Fish body geometry is highly variable across species, affecting the fluid-body interactions fish rely on for habitat choice, feeding, predator avoidance and spawning. We hypothesize that fish body geometry may substantially influence the velocity experienced by fish swimming. To test this hypothesis, we built nine full-scale physical prototypes of common freshwater fish species. The prototypes were placed in a large laboratory flume and upstream time-averaged velocity profiles were measured with increasing distance from the anterior-most location of each body. The measurements revealed that the body geometry can have a significant influence on the velocity profile, reducing the flow field at a distance of one body length upstream of the fish. Furthermore, it was found that the upstream velocity profiles from the nine fish species investigated in this study can be normalized to a single fit curve based on the freestream velocity and fish body length under subcritical flow conditions. These findings are significant, because they show that conventional point velocity measurements overlook the reducing effect of the fish body on the upstream flow field, creating a systematically biased representation of the velocity experienced by fish in subcritical flowing waters. This bias is illustrated by velocity field maps created with and without the presence of the physical models for three different fish species. Finally, we provide an example of how point velocity measurements can be recalculated to provide upstream velocity field maps closer to “the fish’s perspective”.

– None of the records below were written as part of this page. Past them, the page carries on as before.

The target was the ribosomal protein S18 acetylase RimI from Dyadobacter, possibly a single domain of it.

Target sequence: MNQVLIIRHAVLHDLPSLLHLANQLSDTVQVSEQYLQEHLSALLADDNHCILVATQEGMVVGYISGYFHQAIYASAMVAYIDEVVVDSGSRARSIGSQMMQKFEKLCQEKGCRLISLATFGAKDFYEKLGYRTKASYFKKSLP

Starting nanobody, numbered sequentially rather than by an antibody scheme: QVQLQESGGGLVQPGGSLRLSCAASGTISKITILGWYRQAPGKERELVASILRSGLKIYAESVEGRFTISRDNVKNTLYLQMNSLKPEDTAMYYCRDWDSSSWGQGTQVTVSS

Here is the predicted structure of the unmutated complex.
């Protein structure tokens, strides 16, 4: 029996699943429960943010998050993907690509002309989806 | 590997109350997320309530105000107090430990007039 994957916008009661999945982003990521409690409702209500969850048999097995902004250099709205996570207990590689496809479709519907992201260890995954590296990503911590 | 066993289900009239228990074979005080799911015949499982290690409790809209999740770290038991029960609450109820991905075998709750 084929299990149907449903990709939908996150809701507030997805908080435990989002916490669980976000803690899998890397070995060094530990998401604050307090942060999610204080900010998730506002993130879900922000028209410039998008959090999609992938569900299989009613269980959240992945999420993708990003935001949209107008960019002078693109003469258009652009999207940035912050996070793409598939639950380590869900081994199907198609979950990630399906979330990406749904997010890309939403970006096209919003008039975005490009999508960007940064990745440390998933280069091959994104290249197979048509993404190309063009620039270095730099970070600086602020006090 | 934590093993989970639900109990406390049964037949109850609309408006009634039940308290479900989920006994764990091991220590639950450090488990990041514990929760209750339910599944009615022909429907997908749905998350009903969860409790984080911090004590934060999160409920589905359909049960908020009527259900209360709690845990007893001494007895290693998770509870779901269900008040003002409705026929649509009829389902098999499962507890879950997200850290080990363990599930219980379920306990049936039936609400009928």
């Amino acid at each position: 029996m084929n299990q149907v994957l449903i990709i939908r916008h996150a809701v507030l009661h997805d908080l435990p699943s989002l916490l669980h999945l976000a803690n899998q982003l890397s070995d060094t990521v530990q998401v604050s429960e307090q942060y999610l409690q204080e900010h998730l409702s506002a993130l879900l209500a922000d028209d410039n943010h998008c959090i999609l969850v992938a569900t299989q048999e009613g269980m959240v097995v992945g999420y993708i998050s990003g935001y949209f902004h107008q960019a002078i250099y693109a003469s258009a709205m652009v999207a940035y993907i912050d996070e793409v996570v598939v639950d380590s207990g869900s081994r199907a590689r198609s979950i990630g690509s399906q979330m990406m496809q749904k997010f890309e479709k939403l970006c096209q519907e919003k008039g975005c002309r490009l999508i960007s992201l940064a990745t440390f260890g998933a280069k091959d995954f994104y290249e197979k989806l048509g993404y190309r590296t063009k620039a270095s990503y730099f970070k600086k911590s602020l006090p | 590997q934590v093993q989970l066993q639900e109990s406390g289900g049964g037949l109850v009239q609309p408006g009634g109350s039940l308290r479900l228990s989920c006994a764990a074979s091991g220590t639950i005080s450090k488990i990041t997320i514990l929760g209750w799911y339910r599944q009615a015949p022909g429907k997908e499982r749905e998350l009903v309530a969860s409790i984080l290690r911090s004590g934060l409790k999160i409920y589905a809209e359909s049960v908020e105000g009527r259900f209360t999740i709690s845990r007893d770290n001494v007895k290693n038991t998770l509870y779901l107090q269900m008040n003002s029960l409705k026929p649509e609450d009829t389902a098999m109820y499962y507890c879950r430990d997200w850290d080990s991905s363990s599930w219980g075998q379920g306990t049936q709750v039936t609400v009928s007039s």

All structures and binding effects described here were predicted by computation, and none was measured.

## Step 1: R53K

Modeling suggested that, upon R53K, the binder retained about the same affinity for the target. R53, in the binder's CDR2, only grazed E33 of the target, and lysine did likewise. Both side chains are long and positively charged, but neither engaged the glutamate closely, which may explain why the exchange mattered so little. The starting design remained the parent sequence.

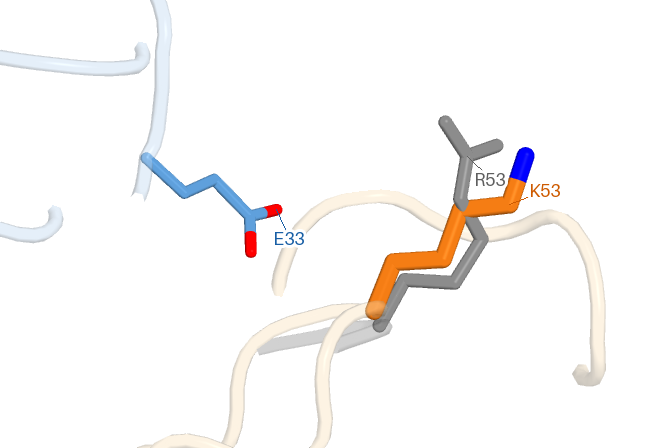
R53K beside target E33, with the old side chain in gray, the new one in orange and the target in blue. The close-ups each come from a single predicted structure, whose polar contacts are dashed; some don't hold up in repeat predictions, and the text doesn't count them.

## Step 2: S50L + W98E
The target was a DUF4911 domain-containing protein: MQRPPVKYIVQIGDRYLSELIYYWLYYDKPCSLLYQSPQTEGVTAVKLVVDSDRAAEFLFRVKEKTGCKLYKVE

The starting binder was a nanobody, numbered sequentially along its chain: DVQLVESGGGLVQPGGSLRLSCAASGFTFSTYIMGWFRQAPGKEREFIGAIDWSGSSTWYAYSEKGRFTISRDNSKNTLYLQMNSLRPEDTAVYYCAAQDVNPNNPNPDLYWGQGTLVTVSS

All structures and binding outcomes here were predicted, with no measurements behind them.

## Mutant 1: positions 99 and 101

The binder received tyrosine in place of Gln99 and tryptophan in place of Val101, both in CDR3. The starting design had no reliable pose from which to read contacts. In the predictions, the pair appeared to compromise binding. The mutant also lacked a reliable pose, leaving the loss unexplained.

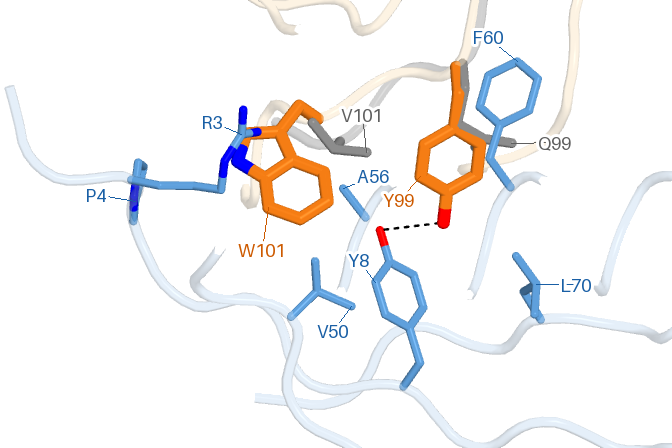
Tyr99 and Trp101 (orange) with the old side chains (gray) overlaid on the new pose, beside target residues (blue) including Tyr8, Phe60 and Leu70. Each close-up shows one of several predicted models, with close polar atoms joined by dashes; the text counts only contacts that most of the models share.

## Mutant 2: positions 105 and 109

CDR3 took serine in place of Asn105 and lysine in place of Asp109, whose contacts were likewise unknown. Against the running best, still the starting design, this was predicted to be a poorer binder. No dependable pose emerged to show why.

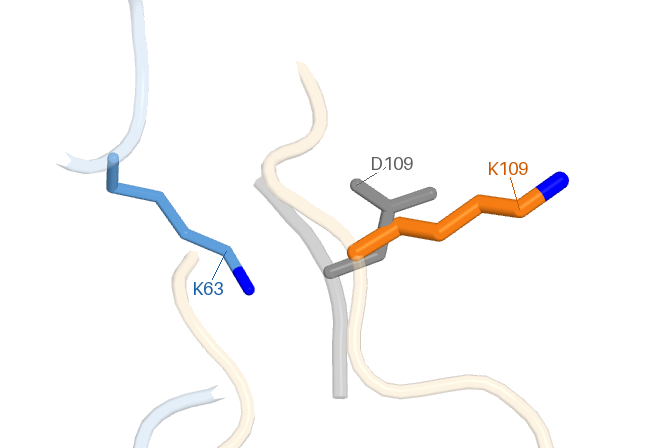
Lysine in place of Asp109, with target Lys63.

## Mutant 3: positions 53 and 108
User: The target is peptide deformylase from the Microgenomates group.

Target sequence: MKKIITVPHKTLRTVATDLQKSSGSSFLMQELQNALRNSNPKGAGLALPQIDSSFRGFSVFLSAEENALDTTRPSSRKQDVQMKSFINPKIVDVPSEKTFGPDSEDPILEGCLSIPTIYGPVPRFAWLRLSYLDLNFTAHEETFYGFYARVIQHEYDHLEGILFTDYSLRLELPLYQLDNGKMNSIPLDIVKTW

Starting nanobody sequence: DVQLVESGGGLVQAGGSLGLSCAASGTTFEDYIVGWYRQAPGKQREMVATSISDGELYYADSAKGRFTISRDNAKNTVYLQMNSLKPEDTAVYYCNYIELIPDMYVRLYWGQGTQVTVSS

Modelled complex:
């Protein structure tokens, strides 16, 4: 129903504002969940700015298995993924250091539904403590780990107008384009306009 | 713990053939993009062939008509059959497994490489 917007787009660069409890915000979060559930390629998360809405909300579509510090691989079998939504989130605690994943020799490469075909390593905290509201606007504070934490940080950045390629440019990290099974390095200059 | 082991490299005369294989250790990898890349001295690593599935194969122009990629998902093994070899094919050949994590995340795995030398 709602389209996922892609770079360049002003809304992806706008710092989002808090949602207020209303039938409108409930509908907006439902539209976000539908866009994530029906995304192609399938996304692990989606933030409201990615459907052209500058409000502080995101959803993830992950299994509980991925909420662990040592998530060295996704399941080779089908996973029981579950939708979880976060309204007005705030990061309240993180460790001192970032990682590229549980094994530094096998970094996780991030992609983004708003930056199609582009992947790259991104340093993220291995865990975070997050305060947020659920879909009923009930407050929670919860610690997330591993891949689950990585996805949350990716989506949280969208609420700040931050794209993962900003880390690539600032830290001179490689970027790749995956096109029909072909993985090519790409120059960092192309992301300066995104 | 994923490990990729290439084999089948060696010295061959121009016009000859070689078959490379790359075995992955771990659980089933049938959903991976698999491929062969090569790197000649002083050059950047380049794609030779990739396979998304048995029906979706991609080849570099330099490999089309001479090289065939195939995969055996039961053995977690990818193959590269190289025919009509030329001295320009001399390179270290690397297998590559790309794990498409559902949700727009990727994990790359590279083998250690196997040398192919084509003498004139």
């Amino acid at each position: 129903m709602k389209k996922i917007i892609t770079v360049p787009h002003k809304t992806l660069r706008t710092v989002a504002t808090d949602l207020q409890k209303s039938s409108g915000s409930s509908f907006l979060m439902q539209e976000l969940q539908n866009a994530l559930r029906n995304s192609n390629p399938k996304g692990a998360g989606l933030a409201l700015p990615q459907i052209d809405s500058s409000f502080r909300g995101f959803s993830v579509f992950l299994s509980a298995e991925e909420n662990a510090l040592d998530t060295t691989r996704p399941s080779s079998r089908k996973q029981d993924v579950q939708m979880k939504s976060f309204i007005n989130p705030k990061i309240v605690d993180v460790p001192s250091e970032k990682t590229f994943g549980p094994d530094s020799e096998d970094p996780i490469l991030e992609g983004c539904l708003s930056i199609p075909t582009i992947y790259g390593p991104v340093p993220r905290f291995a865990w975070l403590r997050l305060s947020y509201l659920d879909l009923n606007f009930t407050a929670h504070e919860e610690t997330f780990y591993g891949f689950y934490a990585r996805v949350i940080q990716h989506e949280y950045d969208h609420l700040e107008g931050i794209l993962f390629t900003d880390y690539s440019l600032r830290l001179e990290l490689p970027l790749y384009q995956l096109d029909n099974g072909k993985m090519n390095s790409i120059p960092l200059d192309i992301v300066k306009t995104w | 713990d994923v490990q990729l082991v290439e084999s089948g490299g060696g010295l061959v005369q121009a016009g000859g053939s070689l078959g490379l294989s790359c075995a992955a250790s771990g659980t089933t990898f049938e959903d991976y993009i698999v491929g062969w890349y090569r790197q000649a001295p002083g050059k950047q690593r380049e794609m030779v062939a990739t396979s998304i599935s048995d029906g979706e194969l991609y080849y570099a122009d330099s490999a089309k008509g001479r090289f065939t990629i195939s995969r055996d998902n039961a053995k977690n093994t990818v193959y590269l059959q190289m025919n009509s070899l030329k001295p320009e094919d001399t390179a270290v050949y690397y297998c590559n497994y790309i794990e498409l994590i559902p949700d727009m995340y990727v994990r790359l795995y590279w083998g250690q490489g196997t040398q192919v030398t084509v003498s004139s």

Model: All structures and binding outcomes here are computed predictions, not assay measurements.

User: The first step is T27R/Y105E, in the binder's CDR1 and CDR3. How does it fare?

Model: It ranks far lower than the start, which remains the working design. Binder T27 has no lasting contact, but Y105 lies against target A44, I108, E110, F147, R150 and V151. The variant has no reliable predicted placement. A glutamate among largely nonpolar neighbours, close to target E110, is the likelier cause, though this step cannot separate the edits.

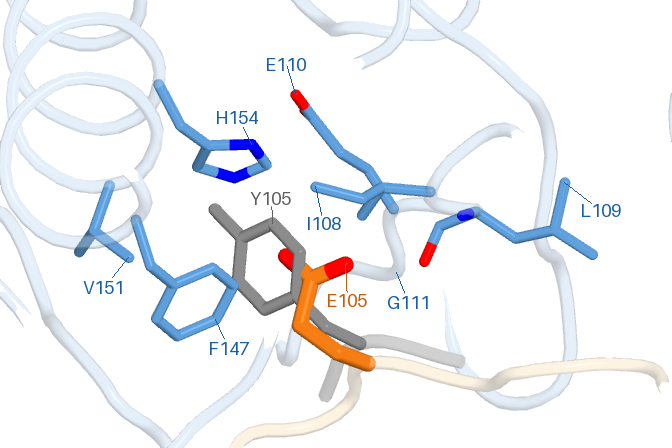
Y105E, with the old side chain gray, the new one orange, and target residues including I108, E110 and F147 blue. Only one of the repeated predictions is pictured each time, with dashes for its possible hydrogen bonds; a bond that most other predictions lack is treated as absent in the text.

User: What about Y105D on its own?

鱼体几何形状因物种而异，影响了鱼类依赖于栖息地选择、觅食、避开捕食者和产卵的流体-体相互作用。我们假设鱼体几何形状可能会显着影响鱼游动的速度。为了验证这一假设，我们构建了九种常见淡水鱼类的全尺寸物理原型。原型被放置在一个大型实验室水槽中，随着与每个物体最前面位置的距离增加，测量上游时间平均速度剖面。测量结果表明，身体几何形状可以对速度剖面产生显着影响，从而减少鱼上游一个身体长度距离处的流场。此外，发现本研究中研究的九种鱼类的上游速度剖面可以根据亚临界流动条件下的自由流速度和鱼体长度归一化为单一拟合曲线。这些发现意义重大，因为它们表明传统的点速度测量忽略了鱼体对上游流场的降低影响，从而对鱼在亚临界流动水中所经历的速度产生了系统性的偏差表示。这种偏差通​​过速度场图来说明，无论是否存在三种不同鱼类的物理模型。最后，我们提供了一个示例，说明如何重新计算点速度测量值以提供更接近“鱼的视角”的上游速度场图。